Però, ecco, senza kindle o Audible non avrei più letto, quindi machiavellicamente il fine giustifica i mezzi, anche se non me li fa adorare. Hanno i loro pro: più economici, più leggeri, non ingombrano e gli interpreti dei libri sono sempre meno teatrali e più indirizzati alla lettura di accompagnamento. Ma l’esperienza sensoriale del libro doveva tornare da essere mia: Linda mi aveva aperto gli occhi.

Così, un libro in mano per il giorno o le notti senza marito, uno digitale per viaggi e notti con marito e uno sul cellulare per compagnia ho rimesso a posto la mia abitudine di lettura e chiarito cosa voglia dire “sono una che legge”.

Perché poi quei libri del blitz ho deciso di leggerli, per capire se dovessero ancora far parte della mia libreria oppure no, che ce ne sono tanti nascosti nei mobili o in cantina che invece meriterebbero di trovare lo spazio adatto per caratterizzarmi.

Ho iniziato con “La vita inizia quando trovi il libro giusto” di Ali Berg e Michelle Kalus, ma l’ho abbandonato a pagina 79 e tolto dalla libreria. Anche Alessia Gazzola con il suo “Ladro Gentiluomo” è uscita dallo scaffale, ma l’ho letto tutto, nonostante non sia il tipo di scrittura che mi prende.
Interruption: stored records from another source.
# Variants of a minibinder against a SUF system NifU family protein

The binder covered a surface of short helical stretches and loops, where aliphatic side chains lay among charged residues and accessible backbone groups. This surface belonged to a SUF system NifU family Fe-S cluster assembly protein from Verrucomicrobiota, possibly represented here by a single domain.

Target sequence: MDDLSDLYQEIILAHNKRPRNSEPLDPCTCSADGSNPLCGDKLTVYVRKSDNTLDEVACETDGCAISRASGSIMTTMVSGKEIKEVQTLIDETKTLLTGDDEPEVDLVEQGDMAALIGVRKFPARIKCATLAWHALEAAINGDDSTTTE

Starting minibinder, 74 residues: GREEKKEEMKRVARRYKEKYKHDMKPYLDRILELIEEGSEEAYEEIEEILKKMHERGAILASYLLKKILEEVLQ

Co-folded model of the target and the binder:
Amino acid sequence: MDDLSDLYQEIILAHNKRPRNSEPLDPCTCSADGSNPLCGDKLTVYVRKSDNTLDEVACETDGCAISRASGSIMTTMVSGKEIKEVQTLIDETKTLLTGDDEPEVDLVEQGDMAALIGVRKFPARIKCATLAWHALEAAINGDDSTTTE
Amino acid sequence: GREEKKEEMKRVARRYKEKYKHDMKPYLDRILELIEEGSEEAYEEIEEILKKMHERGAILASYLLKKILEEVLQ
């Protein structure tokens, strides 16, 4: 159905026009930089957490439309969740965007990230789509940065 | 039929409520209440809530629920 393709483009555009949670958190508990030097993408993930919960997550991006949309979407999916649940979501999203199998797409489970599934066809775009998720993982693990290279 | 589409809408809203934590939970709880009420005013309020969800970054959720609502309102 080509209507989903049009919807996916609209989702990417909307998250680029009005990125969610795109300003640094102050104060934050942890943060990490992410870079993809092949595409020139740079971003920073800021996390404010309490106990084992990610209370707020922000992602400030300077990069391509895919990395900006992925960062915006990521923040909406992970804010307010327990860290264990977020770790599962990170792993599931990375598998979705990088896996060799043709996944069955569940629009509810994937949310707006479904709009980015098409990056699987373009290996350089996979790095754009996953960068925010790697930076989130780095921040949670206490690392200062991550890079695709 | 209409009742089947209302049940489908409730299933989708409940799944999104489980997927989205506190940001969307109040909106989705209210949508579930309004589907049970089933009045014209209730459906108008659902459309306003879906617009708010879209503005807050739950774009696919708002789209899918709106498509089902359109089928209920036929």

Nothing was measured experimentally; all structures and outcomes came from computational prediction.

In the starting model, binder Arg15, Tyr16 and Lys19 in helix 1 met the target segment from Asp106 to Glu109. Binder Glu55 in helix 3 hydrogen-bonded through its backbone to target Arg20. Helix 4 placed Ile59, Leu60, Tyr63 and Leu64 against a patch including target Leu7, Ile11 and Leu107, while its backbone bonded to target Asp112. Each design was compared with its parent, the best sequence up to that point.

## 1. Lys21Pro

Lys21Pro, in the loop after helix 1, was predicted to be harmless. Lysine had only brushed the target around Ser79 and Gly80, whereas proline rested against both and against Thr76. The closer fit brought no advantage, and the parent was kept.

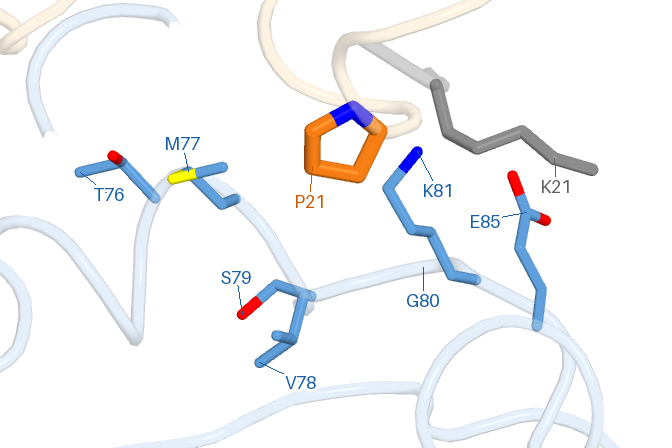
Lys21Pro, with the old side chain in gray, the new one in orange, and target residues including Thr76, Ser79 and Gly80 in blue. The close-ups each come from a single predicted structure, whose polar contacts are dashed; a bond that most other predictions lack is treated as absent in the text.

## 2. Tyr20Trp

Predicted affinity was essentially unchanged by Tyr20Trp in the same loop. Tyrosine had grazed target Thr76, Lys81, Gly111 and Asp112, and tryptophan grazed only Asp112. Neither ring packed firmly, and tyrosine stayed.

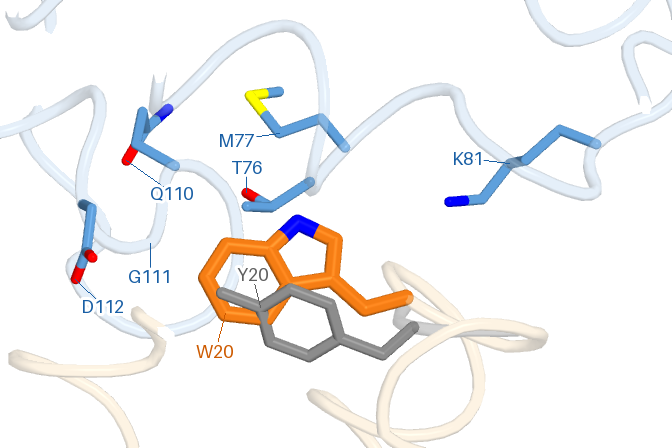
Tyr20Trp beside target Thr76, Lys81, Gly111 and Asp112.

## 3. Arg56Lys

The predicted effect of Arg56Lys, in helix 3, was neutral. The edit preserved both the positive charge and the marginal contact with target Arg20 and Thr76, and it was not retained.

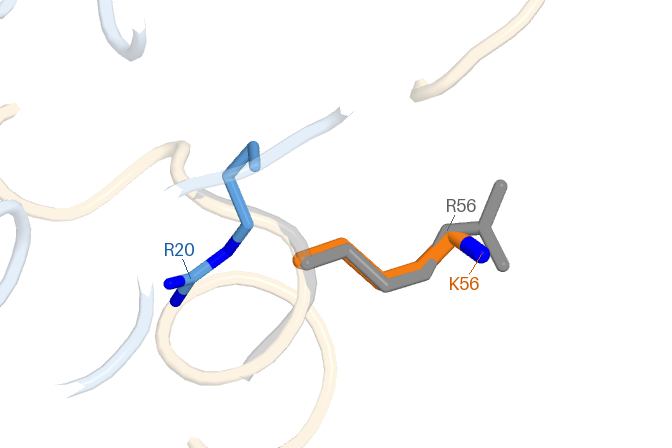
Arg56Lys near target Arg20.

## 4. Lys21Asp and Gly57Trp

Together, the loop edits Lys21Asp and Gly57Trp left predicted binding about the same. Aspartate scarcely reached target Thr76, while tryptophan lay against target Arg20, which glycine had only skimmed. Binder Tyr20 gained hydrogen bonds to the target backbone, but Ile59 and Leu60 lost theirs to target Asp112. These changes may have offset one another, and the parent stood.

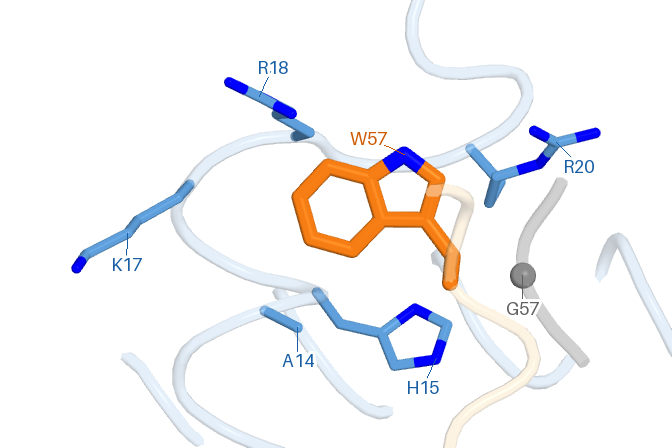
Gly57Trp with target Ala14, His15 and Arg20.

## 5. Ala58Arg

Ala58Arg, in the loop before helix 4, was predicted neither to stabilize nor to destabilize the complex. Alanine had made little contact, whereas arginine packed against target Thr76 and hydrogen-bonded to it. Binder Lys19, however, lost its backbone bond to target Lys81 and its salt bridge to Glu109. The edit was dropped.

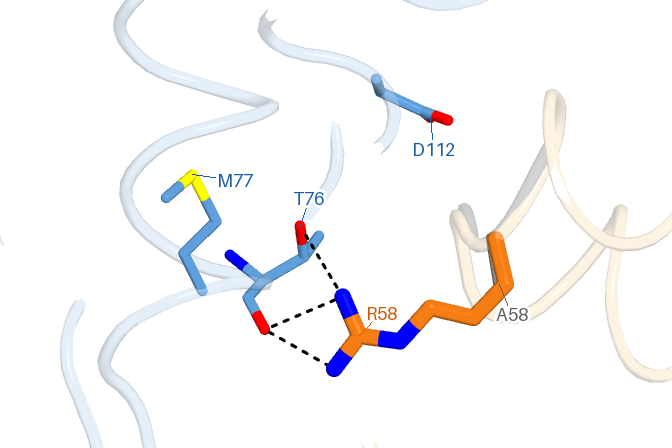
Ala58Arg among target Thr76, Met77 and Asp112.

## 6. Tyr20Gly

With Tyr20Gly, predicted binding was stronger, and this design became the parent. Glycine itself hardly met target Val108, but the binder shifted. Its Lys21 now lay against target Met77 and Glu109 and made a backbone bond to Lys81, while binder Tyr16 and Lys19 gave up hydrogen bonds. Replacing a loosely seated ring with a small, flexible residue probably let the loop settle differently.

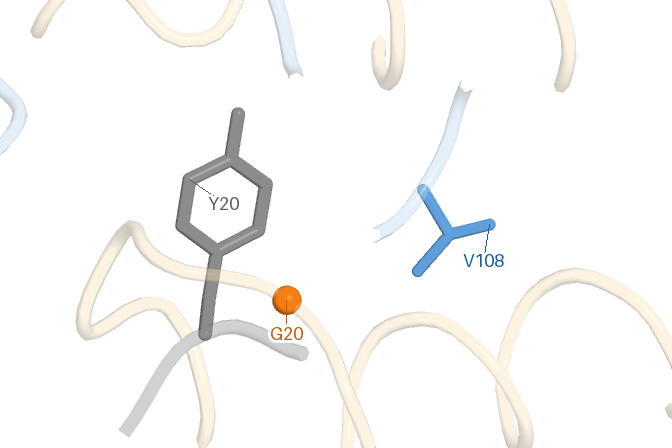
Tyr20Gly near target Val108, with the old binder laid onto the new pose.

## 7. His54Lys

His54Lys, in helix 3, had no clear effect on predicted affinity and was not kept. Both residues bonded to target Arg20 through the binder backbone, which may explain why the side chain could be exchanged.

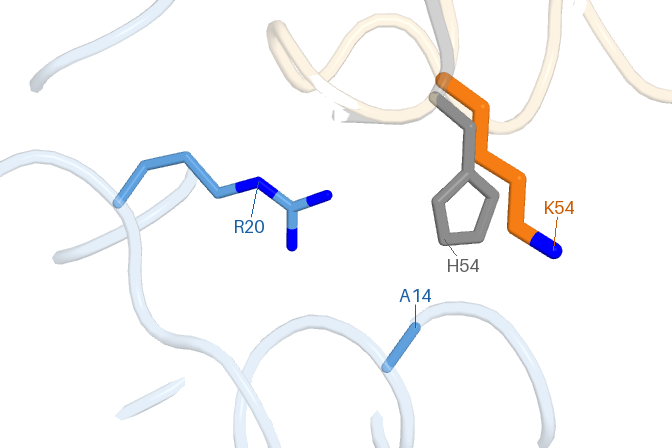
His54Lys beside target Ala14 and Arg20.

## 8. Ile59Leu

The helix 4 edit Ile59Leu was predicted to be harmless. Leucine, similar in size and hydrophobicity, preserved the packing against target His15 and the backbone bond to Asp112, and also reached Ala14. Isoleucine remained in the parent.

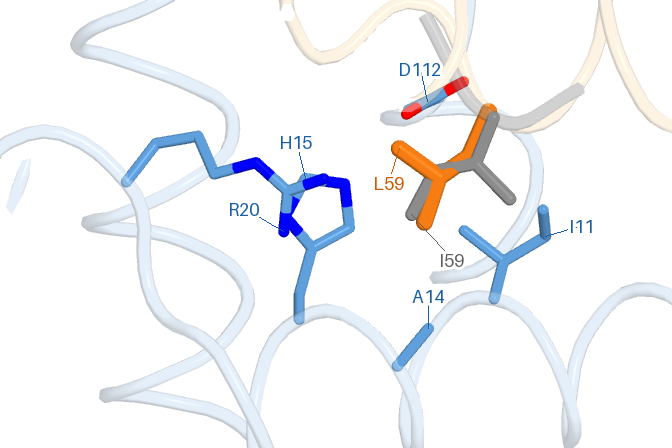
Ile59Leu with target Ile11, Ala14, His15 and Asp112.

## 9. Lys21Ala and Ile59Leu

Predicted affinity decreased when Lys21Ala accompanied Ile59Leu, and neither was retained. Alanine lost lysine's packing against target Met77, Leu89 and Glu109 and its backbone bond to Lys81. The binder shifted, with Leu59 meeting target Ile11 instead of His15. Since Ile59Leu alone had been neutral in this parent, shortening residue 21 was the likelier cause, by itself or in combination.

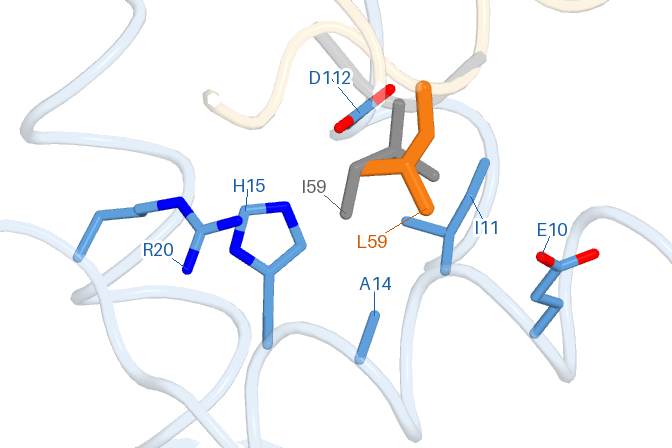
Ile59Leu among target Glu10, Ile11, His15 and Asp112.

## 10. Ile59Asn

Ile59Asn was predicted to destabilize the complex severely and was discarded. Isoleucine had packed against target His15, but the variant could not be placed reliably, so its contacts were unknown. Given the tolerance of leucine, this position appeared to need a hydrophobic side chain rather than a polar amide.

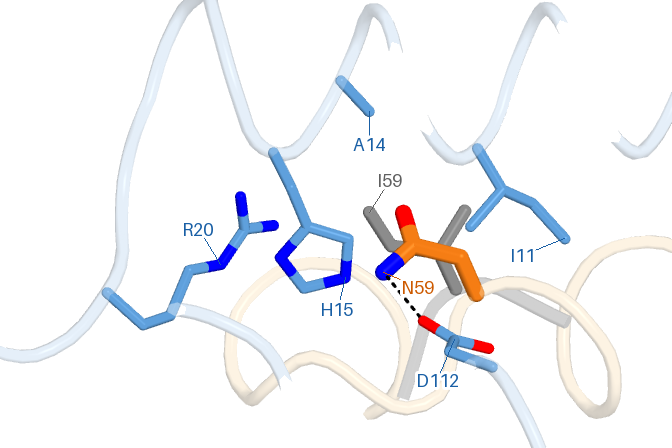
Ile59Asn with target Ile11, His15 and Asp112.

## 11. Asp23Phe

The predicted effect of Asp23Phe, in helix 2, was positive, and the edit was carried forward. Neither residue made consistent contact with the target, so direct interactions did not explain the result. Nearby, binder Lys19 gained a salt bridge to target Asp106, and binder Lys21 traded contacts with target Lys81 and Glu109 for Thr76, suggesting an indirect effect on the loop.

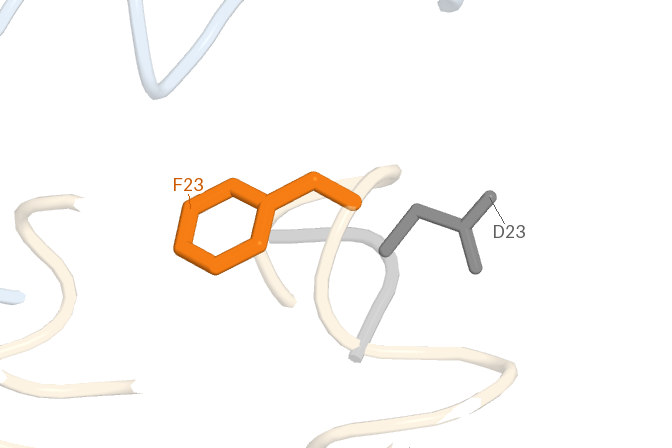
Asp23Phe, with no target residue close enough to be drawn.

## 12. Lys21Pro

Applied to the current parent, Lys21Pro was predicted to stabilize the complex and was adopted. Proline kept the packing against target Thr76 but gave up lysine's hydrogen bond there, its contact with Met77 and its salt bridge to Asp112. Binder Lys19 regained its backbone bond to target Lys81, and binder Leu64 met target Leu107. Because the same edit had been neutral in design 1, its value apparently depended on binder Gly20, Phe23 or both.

Mi ricordava però tanto il modo di scrivere di mia cugina e, se ha tanto successo (e gliene auguro ancora, per carità), vuol dire che delizia le giornate di qualcuno, e questo non può farmi che piacere.

L’ultimo letto è “La tua seconda vita comincia quando capisci di averne una sola” di Raphaëlle Giordano (riguardando i titoli scelti dal blitz ero in desiderio di cambiamenti, ne deduco) che, dalle recensioni lette in giro pare abbia cambiato la vita a tante persone, aiutandole a cambiare punto di vista sulla loro quotidianità.

Ha un po’ cambiato anche la mia, o meglio ha dato una piccola scossa a una mia serata, e quindi ecco che si merita almeno la foto di accompagnamento di questo post.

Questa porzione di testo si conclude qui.